▶ **Task instructions**: Where the string "near" shows up in a line of the records, copy that line.

Records excerpted from a collection
>>>

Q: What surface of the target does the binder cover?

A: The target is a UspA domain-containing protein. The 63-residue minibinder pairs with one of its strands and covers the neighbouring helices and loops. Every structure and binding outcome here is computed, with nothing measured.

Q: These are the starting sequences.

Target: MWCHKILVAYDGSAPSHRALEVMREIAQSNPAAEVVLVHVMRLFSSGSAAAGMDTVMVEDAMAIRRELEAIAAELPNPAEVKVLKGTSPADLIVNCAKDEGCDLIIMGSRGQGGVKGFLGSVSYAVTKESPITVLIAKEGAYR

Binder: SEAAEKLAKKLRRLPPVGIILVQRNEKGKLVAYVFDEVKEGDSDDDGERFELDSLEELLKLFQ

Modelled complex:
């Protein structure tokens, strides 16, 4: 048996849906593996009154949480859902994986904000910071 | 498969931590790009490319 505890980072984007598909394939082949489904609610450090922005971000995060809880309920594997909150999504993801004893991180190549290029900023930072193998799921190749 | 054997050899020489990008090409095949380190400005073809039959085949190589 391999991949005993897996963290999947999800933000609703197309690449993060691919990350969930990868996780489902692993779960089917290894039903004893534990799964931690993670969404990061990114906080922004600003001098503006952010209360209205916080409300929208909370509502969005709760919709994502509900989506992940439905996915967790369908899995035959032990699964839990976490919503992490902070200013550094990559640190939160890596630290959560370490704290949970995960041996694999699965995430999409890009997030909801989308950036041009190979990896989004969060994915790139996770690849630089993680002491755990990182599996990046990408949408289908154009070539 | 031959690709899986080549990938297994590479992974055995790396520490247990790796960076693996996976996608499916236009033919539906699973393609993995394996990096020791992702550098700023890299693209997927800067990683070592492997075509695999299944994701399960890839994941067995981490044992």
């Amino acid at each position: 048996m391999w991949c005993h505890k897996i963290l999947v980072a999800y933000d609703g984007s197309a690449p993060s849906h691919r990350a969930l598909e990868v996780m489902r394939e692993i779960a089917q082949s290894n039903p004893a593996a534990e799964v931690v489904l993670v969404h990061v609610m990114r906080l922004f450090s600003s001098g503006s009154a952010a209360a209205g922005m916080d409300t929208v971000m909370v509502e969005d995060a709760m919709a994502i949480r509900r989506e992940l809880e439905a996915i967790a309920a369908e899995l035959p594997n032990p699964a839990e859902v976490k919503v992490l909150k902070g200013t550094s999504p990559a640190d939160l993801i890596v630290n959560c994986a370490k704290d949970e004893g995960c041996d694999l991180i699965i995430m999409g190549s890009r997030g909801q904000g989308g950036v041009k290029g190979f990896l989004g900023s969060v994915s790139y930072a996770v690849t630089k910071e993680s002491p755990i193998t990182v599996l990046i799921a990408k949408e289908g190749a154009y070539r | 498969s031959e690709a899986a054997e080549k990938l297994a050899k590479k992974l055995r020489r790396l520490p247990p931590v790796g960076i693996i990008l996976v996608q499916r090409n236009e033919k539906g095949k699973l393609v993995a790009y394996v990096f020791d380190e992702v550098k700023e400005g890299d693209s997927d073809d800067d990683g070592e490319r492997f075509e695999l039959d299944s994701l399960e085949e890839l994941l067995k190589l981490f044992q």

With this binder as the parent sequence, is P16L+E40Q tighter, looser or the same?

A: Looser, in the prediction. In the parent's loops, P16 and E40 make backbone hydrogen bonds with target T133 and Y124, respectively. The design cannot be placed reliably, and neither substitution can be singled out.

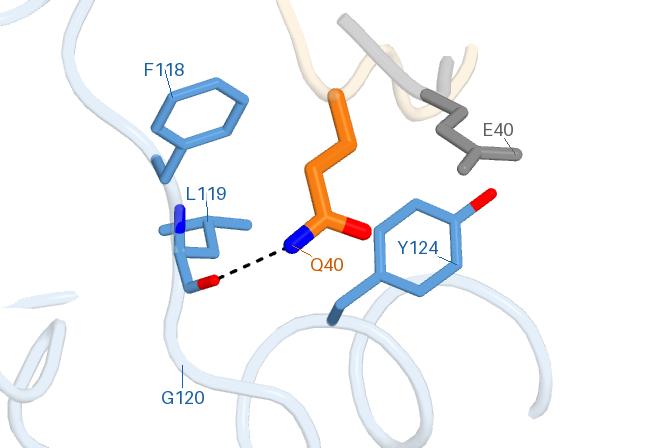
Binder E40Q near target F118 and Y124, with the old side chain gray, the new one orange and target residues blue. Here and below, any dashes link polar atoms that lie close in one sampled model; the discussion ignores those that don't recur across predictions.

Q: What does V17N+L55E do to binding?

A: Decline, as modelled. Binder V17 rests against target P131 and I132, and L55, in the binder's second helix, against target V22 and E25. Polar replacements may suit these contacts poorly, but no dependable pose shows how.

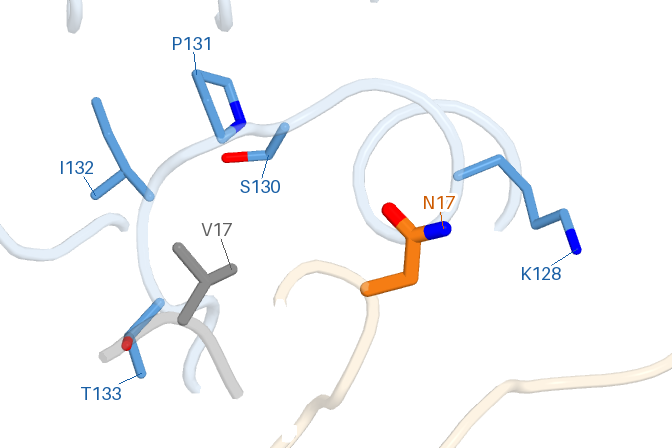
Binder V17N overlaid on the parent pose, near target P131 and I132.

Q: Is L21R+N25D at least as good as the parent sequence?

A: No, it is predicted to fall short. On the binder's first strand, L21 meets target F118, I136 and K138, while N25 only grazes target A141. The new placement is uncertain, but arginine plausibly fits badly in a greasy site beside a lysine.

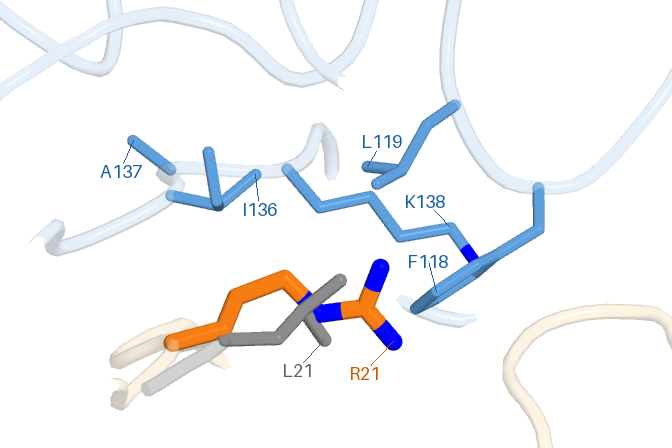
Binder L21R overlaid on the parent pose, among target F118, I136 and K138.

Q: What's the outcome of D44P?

<<<

▶ **Answer section**:
Binder E40Q near target F118 and Y124, with the old side chain gray, the new one orange and target residues blue. Here and below, any dashes link polar atoms that lie close in one sampled model; the discussion ignores those that don't recur across predictions.
Binder V17N overlaid on the parent pose, near target P131 and I132.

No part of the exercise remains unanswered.